In the modern society, business is absolutely important because it could gain the profit and be satisfied for individuals, therefore, numbers of business entities are operated in the business activities and two essential entities are widely used, they are sole traders and the limited liability companies, so that compare their similarity and difference are necessary and it will be done in this essay. According to Bendery & Hussey (2004), the sole trader is that the person who carries on business alone with a view to making profit and gaining benefit, but also bears any losses and risks, which means he or she will be responsible for business totally.On the other hand, the limited liability companies could be defined as the legal entity that is separate from the owners, who are known as the shareholders of company and their liability is limited when they invest amount of money to do business (Bendery & Hussey, 2004).

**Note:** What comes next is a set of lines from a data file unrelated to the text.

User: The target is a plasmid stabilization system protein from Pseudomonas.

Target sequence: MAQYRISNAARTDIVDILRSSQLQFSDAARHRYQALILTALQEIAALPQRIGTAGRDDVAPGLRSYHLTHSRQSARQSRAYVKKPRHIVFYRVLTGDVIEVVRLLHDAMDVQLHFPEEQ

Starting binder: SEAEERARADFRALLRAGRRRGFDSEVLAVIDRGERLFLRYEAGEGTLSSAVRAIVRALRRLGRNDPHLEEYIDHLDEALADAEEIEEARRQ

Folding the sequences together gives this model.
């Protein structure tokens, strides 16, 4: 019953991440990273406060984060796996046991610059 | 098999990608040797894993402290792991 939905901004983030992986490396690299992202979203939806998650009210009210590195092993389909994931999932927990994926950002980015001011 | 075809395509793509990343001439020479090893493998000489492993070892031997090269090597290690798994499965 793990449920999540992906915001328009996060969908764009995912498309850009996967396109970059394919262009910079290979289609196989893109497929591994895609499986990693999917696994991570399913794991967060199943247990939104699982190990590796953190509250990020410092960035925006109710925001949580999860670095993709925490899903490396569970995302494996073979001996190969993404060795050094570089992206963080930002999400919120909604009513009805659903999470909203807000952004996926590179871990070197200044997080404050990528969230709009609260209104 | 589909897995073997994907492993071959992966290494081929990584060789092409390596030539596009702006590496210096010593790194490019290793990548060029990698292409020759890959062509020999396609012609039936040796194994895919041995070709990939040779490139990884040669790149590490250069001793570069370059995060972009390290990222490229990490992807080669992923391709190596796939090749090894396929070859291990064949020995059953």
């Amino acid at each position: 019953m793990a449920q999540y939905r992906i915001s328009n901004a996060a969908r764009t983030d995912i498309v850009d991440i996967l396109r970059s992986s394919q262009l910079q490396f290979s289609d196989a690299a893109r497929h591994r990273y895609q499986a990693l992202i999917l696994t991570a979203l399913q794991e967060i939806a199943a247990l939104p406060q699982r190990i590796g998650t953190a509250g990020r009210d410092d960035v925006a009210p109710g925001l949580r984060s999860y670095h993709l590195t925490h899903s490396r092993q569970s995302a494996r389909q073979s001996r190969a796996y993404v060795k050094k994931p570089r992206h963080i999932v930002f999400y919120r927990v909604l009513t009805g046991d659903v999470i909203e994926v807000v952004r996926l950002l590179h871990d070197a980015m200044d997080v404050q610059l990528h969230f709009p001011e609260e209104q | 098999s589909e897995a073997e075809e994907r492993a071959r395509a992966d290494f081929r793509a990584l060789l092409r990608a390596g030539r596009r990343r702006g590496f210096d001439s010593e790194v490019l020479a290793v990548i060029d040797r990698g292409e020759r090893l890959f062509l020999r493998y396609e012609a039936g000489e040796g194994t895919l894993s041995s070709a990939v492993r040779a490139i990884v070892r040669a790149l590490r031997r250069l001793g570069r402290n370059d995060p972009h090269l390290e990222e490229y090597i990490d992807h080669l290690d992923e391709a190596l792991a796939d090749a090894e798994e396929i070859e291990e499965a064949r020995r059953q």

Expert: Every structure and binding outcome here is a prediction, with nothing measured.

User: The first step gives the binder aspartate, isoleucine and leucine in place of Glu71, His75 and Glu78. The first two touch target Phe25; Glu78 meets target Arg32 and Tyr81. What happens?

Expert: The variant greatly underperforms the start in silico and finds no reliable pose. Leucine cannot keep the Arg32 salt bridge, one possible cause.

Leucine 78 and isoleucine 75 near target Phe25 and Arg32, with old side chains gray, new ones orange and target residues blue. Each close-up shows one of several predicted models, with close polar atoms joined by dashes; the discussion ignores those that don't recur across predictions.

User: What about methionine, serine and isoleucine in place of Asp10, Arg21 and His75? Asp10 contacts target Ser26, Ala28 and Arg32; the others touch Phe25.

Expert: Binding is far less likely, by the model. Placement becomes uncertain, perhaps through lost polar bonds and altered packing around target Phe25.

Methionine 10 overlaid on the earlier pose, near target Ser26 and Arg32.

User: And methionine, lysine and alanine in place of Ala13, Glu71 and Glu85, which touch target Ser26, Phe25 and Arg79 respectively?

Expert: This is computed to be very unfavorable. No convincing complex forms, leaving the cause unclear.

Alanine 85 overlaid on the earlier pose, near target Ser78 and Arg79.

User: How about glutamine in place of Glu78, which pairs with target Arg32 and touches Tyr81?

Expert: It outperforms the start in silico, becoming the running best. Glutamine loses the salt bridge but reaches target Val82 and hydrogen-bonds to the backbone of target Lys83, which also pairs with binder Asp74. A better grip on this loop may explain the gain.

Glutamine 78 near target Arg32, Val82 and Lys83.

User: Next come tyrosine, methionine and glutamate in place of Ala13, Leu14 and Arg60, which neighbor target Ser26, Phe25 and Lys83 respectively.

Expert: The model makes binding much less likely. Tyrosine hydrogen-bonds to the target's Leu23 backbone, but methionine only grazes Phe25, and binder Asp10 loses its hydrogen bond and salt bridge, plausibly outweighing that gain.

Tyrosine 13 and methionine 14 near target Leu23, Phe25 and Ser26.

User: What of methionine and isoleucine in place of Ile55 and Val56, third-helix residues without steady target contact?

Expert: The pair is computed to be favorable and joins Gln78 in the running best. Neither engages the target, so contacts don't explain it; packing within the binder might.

About their similarity, both of sole trader and limited liability companies do significant contributions to the GDP for one country, because the main income of government comes from the tax, and both of them need to tax to the government every year.For example, about 78% income of the GDP of China comes from these two entities through tax in last year while the total tax income was £ 11074 (national tax depart of China, 2012), so it cloud be found that tax of both sole traders and limited liability companies occupied a large proportion in the whole tax income in China. However, sole trader and limited liability companies have the differences because they are the different entities after all. To start with, the organizational structure is quite different.Obviously, the structure of most sole trading business is simple with low investment (Conwell &Sutherland, 2005) and owner controls the business and manage all the operations all time, he or she acts as the manager, financier and risk bears (Maheshwari, 2005), and most importantly, very few or either no employees in sole trading business, nowadays, about 3.
7 million sole trading in the UK, and around 2.3 million of them are sole trader with no employees, stated by Conwell &Sutherland (2005).In contrast, the and limited liability companies have the complex structure, the owners are no just one like the sole trader, there are more than two owners and they are shareholders of the company, they usually do not manage the operation directly because the professional manager will be employed by them, and the company has different departments to deal different business, such as marketing, human resource, finance and IT.Meanwhile, the different structures will take different operate ways, so the anti-risk ability is quite different. To be honest, Limited liability companies usually huge and have enough capital to operate and they also have the support by banks, although they have debt. It means that they have enough ways to face the crisis and risk.
However, the sole trader shares all the benefit but also bear all the risk by himself, which means that it may be bankrupt or be difficult to operate during the financial crisis.In conclusion, sole trader and limited liability companies are two different types of entities because they have different operated structures and the anti-risk abilities, whereas, both of them make contribution to the GDP for one country, therefore, they are the most important parts for the economic activities and business.